Дрейк положил обе руки на стол. – Не думаю, Гарольд, чтобы вы приехали сюда с целью подготовить нашу эвакуацию из Ирана, каково бы ни было мнение Мак-Грегора.
– И я не думаю, – Эссекс весело улыбнулся обоим. – Мелби, передайте мне, пожалуйста, вино, вон то, красное. Надо сознаться, Френсис, что мы в прошлом наделали множество грубейших ошибок в наших отношениях с иранцами. Правда, Мак-Грегор?
– Да.
– Нельзя и дальше обращаться с ними так, как будто их вовсе не существует, – сказал Эссекс. – Разве не такова была наша политика в течение пятидесяти лет, а, Мак-Грегор? Дали мы иранцам хоть раз возможность самим решать свои дела?
– Нет, – сказал Мак-Грегор.
– Но на юге мы, безусловно, многое для них сделали, – возразил Дрейк. – Я сам побывал в Иране несколько лет тому назад и могу сказать с уверенностью, что таких приличных жилищных условий и такого медицинского обслуживания, какими пользуются туземцы на наших английских нефтеочистительных заводах, вы не найдете нигде в Иране. Мак-Грегор должен бы это знать.

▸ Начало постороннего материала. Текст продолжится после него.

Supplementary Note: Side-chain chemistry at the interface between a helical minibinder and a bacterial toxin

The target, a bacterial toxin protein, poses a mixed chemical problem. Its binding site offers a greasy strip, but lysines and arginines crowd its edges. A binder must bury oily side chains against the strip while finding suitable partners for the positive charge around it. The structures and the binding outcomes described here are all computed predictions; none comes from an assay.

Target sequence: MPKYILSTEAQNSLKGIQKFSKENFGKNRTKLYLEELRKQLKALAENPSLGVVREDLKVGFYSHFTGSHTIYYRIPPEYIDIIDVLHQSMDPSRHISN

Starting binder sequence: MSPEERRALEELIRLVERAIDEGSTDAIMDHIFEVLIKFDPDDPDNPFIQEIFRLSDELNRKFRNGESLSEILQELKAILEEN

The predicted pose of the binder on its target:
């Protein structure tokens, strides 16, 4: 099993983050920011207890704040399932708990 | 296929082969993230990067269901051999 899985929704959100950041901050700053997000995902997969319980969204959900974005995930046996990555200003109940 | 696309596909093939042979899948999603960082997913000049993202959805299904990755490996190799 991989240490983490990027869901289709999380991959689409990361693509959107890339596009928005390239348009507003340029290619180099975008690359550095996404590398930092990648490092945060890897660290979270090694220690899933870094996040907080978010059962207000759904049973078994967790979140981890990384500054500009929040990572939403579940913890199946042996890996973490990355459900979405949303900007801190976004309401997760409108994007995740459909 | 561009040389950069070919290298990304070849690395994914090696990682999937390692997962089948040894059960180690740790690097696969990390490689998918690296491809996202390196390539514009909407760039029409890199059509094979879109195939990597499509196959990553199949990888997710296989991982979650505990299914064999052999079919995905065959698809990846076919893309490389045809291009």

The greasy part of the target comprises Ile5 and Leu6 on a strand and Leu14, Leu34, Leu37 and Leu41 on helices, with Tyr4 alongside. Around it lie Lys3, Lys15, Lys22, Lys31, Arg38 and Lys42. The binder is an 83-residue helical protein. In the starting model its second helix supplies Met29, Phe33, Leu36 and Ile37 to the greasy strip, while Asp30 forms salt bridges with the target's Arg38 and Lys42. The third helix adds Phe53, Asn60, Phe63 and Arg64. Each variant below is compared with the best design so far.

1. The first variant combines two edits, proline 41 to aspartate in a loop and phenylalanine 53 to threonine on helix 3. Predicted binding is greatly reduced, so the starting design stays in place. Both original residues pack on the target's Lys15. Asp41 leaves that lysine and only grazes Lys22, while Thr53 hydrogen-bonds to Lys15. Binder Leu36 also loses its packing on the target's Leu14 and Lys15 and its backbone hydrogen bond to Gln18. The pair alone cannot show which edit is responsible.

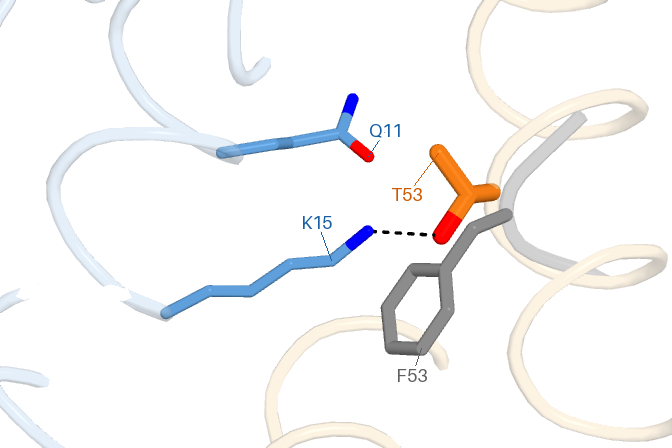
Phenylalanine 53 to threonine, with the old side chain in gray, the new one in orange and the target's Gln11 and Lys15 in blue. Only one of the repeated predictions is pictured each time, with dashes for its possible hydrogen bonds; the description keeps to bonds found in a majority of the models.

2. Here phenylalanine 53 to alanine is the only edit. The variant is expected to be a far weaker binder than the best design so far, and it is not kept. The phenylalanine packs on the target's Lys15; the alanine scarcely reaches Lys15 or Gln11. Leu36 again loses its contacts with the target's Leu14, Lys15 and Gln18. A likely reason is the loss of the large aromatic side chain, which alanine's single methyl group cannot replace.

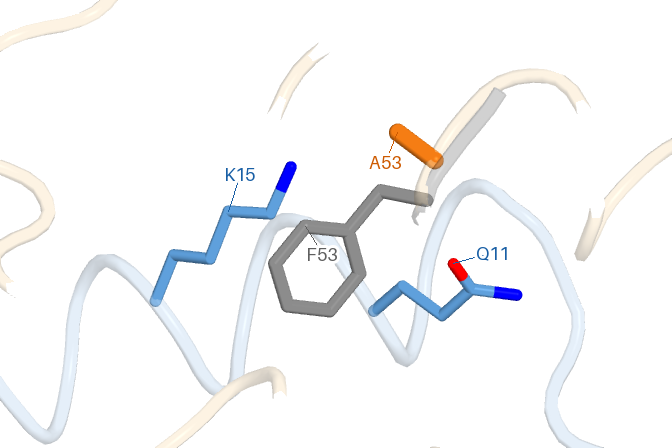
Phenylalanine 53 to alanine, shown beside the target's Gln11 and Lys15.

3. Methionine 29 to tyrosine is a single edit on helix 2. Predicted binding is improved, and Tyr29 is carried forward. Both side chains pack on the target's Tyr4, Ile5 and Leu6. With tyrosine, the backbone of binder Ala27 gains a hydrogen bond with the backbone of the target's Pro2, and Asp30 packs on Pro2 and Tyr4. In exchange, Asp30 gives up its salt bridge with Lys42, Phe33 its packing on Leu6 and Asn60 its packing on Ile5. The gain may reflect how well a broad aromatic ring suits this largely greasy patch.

– Это верно, Мак-Грегор? – Эссекс от души забавлялся.
– Мы обращаемся с иранцами, которые работают на нас, лучше, чем с ними обращаются где бы то ни было, – это совершенно верно. Нефтяные компании дают им кое-какое жилье, имеются больницы и даже несколько школ, но, с другой стороны, мы не позволяем им решать их же собственные дела, а эти крохи образования и медицинской помощи приносят им мало пользы, если учесть общие условия, в которых они живут.
– Все это должно быть изменено, – объявил Эссекс.
– Русскими? – язвительно спросил Дрейк.
– Нет. – Эссекс провел рукой по груди. – Нами. Разве только иранцы сами в состоянии улучшить свои условия жизни. Есть такая возможность, Мак-Грегор?
– Никакой, – сказал Дрейк. – Я знаю иранцев.
– Что вы скажете, Мак-Грегор? – настаивал Эссекс. – Способны иранцы вообще что-нибудь сделать для себя?
– Возможно, – сказал Мак-Грегор. – Донесения, которые мы получаем в департаменте по делам Индии, показывают, что там имеют место волнения. Например, стачки. Раньше в Иране никогда не бывало стачек. И настоящих политических партий не было. Теперь они возникают повсюду.
Может быть, я несколько преувеличиваю, потому что до сих пор мне никогда не приходилось изучать политическую ситуацию в Иране. Но все равно, нет никаких сомнений, что там происходит что-то новое. Иранский Азербайджан, конечно, дело другое. Азербайджанцы всегда добивались автономии, и, по-моему, если им это удастся, то и весь Иран сможет что-то сделать своими силами. Впрочем, трудно сказать с уверенностью.